The lavish greeting is part of the appeal and, noted David, “the clever thing is that newcomers are swiftly enveloped into the fold” – presumably he is talking about himself here.
But it’s not just about the atmosphere: “meals here are symphonies of simplicity”, David said, waxing lyrical over a plate of “astonishingly good langoustines”, some romanesco broccoli, and slices of richly spiced zampone sausages resting on lentils. “I have never eaten a bad mouthful here. Riva is Italian, only without the pizza, very little pasta, and tomato sauce hushed.”
*****
The Times
Giles Coren enjoyed a simple and rustic meal at a rather newer Italian outfit, while pointedly taking a side-swipe at such “hallowed examples of the 1980s/1990s London Italian restaurant boom as the River Cafe in Hammersmith and Riva in Barnes. Both so simple and rustic that you can eat in either for little more than a million quid a head.”
Casa Felicia, he said, “got everything right” from the outset – and at attractive prices: vitello tonnato was “a steal” at £17, while two “dreamy” pastas, spaghetti alla nerano and rigatoni carbonara, cost £18 and £19.
Giles could – perhaps should – have stopped eating there.
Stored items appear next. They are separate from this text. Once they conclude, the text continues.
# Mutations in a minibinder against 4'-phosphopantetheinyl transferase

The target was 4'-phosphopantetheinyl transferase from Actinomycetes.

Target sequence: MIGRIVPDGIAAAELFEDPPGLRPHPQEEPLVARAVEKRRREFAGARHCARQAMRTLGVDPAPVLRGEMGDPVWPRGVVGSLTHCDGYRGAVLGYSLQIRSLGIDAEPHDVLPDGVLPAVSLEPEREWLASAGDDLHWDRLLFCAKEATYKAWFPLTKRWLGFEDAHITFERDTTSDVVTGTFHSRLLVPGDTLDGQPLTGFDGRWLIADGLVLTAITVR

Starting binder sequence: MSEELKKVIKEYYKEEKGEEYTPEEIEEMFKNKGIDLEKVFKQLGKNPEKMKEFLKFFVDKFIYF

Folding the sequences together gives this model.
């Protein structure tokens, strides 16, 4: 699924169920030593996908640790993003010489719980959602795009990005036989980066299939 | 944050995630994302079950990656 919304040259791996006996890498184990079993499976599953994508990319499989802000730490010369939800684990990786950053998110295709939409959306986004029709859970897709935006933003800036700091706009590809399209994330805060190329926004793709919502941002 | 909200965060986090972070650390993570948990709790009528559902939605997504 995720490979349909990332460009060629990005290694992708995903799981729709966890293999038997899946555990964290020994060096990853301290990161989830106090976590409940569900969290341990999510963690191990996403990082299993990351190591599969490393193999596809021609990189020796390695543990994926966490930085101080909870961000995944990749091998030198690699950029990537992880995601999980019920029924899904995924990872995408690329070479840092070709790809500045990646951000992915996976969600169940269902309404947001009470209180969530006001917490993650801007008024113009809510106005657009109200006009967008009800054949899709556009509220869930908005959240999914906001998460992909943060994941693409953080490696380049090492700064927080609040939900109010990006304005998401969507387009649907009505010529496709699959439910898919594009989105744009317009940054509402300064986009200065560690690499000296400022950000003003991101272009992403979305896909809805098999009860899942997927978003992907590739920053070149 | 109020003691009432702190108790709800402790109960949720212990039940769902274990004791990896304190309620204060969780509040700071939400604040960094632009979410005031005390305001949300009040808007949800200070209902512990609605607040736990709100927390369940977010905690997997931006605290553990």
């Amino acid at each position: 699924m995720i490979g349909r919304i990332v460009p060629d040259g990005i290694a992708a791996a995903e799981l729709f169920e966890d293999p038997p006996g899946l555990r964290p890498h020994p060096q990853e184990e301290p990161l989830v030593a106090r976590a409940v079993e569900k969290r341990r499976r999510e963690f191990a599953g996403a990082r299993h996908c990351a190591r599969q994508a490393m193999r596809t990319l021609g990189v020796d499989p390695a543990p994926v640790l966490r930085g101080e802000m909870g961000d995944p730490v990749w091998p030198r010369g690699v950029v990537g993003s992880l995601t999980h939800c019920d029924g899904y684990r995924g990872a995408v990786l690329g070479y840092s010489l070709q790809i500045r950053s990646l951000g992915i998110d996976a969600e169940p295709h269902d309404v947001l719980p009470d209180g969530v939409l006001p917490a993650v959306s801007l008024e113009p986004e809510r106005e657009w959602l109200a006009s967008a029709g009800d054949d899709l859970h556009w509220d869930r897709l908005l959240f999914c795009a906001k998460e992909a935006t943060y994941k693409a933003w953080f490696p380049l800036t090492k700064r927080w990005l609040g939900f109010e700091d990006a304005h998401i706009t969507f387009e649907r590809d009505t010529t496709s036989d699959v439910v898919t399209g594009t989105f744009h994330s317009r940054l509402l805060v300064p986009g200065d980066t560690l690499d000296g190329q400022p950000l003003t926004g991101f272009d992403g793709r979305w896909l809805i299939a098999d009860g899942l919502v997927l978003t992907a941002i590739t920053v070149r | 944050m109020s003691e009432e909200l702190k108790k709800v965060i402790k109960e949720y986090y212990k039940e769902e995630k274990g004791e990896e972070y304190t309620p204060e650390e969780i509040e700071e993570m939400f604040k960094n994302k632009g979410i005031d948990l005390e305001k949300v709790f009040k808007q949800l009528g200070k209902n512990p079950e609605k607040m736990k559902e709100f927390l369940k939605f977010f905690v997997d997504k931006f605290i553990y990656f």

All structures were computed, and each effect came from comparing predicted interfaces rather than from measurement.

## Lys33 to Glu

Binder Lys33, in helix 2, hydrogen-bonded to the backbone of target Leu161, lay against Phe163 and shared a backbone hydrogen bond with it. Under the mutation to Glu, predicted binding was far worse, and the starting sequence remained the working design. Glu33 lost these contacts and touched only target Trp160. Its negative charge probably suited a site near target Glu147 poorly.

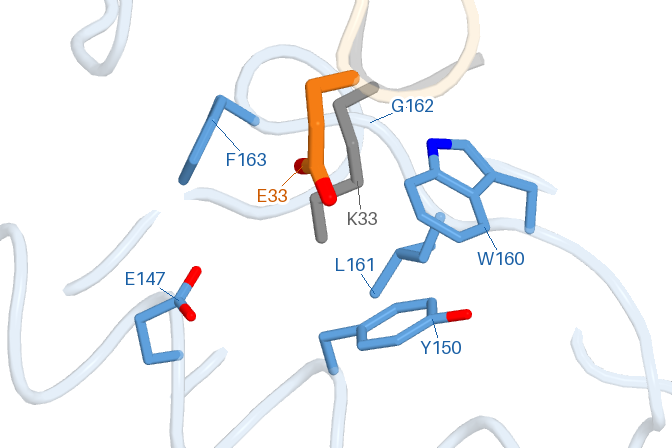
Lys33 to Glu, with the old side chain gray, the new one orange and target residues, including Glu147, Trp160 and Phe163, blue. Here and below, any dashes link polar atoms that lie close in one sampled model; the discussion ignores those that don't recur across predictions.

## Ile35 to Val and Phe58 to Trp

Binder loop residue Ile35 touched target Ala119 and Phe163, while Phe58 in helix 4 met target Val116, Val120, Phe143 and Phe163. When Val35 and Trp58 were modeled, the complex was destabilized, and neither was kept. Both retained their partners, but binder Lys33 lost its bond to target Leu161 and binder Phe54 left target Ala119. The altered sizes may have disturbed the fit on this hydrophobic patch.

The poached gurnard that followed “didn’t quite come off for me”, while his tiramisu “felt a little heavy, a little fridge-cold”.
*****
Financial Times
Rosi at the Beaumont, Mayfair; Maneki Ramen, Birmingham
Jay Rayner was thrilled by a retro-70s menu at the revamp of the Beaumont hotel’s former Colony Grill – pork pie, chipolatas with “British beer mustard”, seafood cocktail, steak served with onion rings, ice cream sundae to finish – hailing it as a “glorious northern insurgency” in Mayfair, “done with real panache” by chef Lisa Goodwin-Allen of Northcote in Lancashire in cahoots with fellow Lancastrian Stuart Procter, the hotel’s general manager.
The performance piece was the chicken Kyiv, “which comes with hillocks of buttery mash topped with white truffle, a choice of bone-handled steak knife, and a thick, black leather tabard” – this last ostensibly to guard against garlic butter splash-back, but to Jay’s mind “hilariously kinky”.
Jay also trod carefully into what he described as the nerdy world of ramen – where devotees fret over such details as broth viscosity and noodle bite, and whose most interesting examples in the UK are outside London. Among them is western-trained chef Pete Dovaston, who has Maneki Ramen operations in Worcester and now Birmingham.
His ramen bowls are “mostly very good” and “take the essentials seriously”, Jay reckoned. But “what makes the place sing is the quality of the dishes at either end of the meal”: smashed cucumber, squares of pork belly and battered chicken wings all show real attention to detail, while desserts are “a set of cartwheels and backflips”.